Après cinq ans, l’anévrisme enroulé a un meilleur taux de mortalité que clipped, mais le risque de saignement est légèrement plus élevé

Un article publié en ligne et dans l’édition de mai de The Lancet Neurology par le Dr Andrew Molyneux et Richard Kerr, Unité de recherche neurovasculaire et neuroradiologie, John Radcliffe Hospital, Oxford, Université d’Oxford, Royaume-Uni, et ses collègues, rapporte de nouvelles découvertes en neurologie. Les patients dont les anévrismes sont enroulés au lieu de clipper ont un meilleur taux de survie sur cinq ans selon une étude à long terme de l’essai international d’anévrysme sous-arachnoïdien (ISAT). L’ISAT a été financé par le UK Medical Research Council. Dans les deux groupes, il y a un léger risque de récidive, mais dans les cinq premières années, la menace est plus élevée pour l’anévrisme enroulé.

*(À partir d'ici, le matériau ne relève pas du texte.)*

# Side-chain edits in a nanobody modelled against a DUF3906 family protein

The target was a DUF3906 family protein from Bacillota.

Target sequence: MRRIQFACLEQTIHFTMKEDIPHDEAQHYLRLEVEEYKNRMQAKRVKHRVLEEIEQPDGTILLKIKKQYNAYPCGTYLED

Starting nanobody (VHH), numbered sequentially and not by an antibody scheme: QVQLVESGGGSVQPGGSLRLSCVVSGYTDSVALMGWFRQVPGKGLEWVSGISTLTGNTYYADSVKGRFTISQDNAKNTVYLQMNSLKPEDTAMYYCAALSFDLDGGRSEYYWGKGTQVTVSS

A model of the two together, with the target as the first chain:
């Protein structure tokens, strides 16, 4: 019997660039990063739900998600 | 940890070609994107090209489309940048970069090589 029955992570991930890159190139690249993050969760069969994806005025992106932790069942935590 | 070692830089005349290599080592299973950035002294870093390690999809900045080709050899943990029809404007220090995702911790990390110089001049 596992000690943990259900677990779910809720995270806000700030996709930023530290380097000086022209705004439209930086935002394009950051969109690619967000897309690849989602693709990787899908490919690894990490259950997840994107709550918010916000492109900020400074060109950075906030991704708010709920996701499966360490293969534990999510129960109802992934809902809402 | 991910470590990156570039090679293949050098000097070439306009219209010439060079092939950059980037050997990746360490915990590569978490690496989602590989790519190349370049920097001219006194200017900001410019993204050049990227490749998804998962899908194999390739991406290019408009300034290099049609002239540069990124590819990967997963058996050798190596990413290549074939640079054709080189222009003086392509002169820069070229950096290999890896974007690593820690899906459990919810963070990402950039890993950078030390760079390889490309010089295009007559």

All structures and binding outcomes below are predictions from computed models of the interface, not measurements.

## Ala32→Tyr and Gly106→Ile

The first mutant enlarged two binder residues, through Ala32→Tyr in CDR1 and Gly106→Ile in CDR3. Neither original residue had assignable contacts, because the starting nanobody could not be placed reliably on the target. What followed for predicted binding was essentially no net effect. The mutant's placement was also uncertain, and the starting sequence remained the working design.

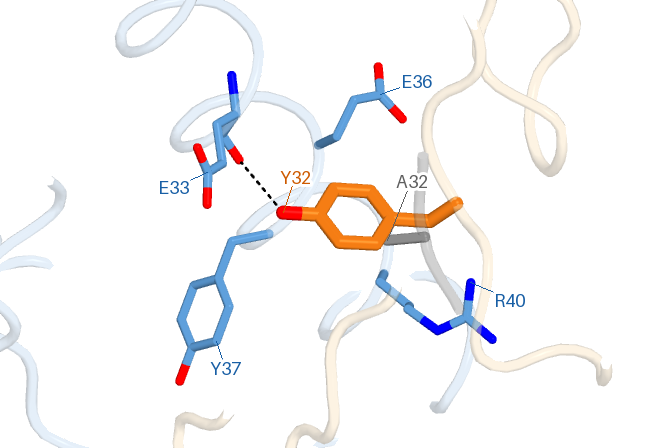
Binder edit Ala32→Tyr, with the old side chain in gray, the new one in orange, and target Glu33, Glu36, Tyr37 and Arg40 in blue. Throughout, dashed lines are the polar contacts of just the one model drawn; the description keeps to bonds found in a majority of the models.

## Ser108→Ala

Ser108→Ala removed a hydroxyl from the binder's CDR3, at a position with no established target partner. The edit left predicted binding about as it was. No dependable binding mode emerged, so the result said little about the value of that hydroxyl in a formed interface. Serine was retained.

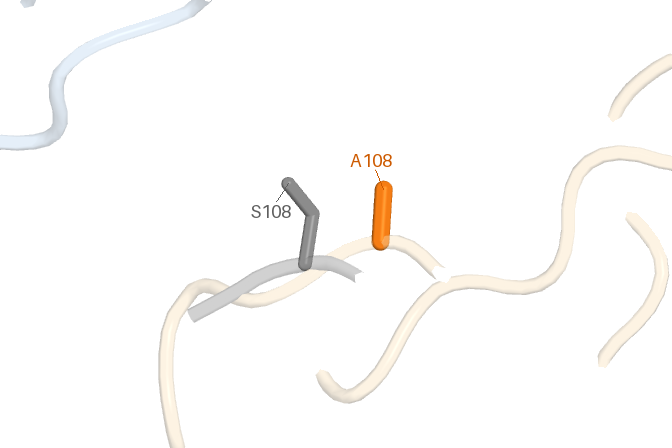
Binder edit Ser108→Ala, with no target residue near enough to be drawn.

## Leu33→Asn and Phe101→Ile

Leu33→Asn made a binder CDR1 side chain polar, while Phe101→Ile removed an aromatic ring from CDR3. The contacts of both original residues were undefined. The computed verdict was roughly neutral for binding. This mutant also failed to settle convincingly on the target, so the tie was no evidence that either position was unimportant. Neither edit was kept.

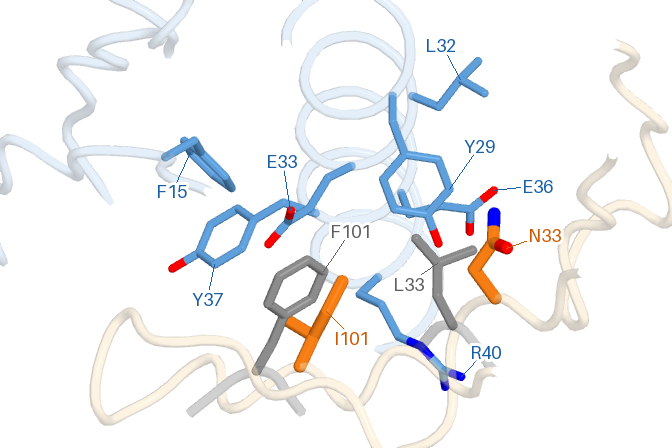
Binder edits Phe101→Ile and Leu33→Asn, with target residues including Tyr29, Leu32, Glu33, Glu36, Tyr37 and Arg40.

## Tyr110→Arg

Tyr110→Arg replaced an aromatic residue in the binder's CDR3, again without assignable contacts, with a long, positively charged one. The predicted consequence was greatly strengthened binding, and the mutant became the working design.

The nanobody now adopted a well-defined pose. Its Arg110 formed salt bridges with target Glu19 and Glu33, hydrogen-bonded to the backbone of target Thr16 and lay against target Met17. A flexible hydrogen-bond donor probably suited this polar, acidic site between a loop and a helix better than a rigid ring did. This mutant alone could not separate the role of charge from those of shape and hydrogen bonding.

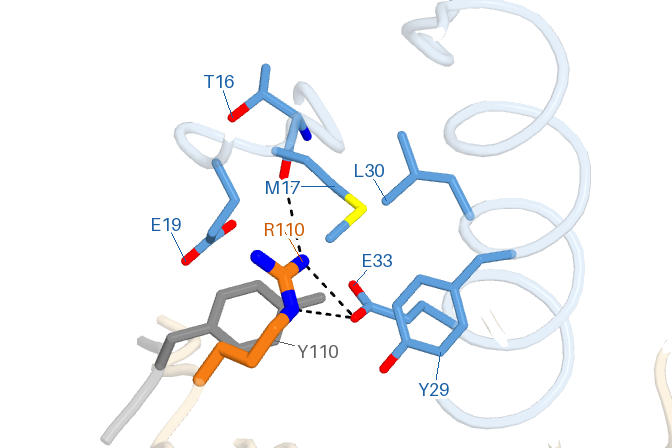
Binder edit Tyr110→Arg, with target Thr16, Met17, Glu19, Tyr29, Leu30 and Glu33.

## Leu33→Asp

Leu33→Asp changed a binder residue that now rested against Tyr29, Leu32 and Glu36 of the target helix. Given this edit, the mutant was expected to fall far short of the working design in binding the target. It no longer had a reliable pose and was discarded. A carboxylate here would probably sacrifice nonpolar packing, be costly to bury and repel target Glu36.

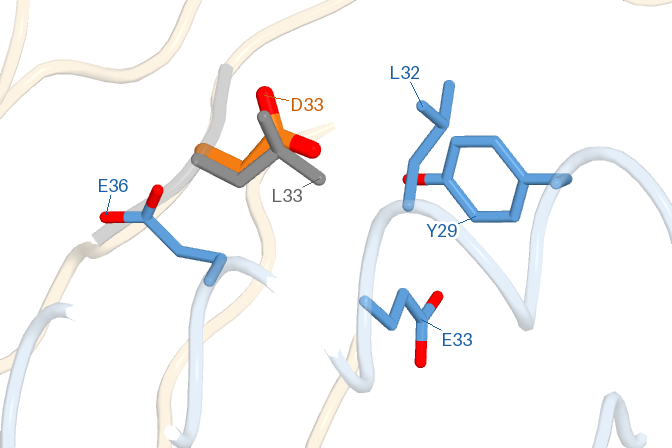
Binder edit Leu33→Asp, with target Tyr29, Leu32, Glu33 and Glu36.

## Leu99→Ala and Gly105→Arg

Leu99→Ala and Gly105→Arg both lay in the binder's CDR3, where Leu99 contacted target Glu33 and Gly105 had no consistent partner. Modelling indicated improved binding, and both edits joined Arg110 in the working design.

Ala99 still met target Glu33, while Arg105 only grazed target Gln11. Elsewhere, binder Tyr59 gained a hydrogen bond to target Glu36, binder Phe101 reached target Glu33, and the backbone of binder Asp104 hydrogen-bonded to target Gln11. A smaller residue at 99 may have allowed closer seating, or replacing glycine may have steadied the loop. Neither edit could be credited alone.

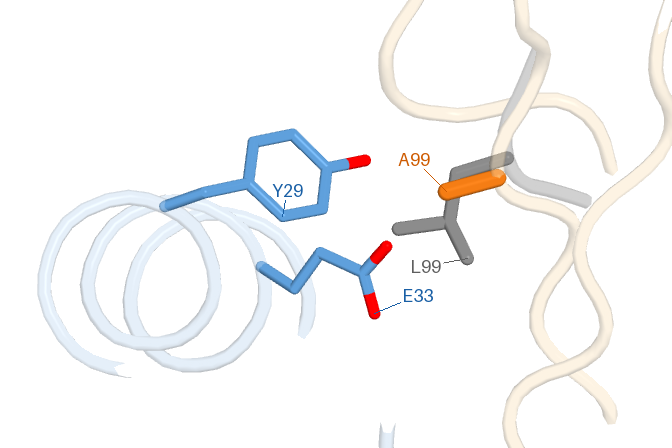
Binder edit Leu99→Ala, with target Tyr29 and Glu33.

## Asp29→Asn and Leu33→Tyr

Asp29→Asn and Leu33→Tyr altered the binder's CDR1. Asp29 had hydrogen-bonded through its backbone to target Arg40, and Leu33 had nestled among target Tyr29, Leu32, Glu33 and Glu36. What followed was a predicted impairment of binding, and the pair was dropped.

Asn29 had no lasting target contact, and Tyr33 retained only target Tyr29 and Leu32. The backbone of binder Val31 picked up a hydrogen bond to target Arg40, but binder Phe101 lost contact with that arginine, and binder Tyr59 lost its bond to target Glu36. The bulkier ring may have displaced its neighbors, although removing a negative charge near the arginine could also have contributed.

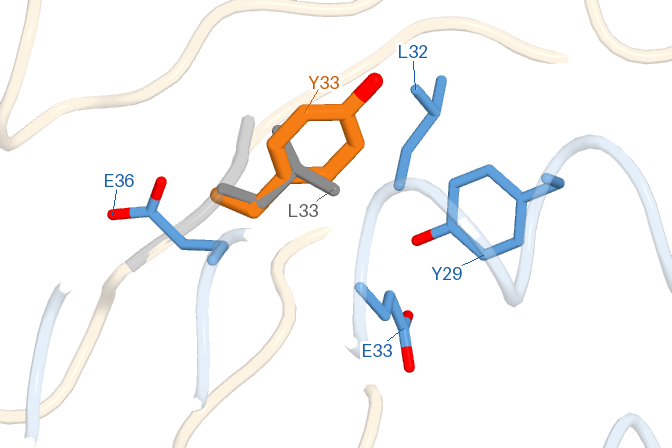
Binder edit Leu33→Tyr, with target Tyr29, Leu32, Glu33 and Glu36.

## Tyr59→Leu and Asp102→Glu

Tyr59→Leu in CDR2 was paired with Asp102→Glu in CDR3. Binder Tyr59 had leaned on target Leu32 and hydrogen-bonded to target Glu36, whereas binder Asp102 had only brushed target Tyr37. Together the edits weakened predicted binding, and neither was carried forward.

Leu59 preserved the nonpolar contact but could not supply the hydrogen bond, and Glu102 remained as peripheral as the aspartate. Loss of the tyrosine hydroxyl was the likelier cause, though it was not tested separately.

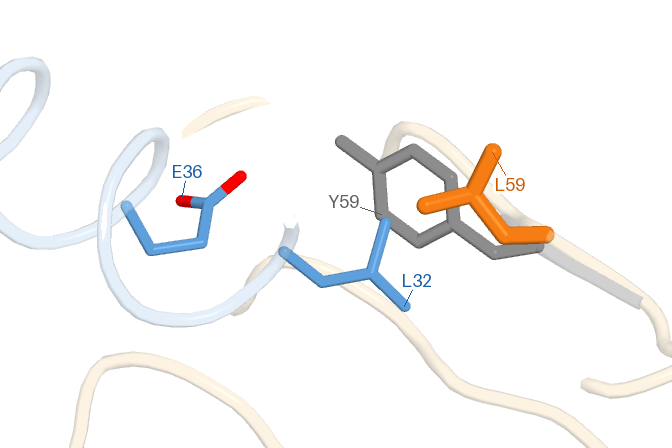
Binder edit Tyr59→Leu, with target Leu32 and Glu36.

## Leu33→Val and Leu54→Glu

Entre 1994 et 2002, dans 43 centres de neurochirurgie, 2 143 patients ayant un anévrysme sous-arachnoïdien * ont été inclus dans l’étude ISAT originale. Ils ont été assignés au hasard à l’écrêtage (une intervention chirurgicale ouverte dans laquelle l’anévrisme est coupé) ou à l’enroulement (une intervention endovasculaire où une bobine est insérée à travers les vaisseaux sanguins dans l’anévrisme dans le cerveau pour sceller l’endroit où la fuite s’est produite ). Des recherches antérieures ont indiqué que les patients qui avaient lové avaient une meilleure chance de survie et étaient complètement autonomes après un an. Il y avait un déclin de vingt-quatre pour cent dans le risque de décès ou de dépendance. Plus de 2 000 patients suivis en moyenne pendant neuf ans (minimum six et maximum quatorze) ont été analysés dans la nouvelle étude.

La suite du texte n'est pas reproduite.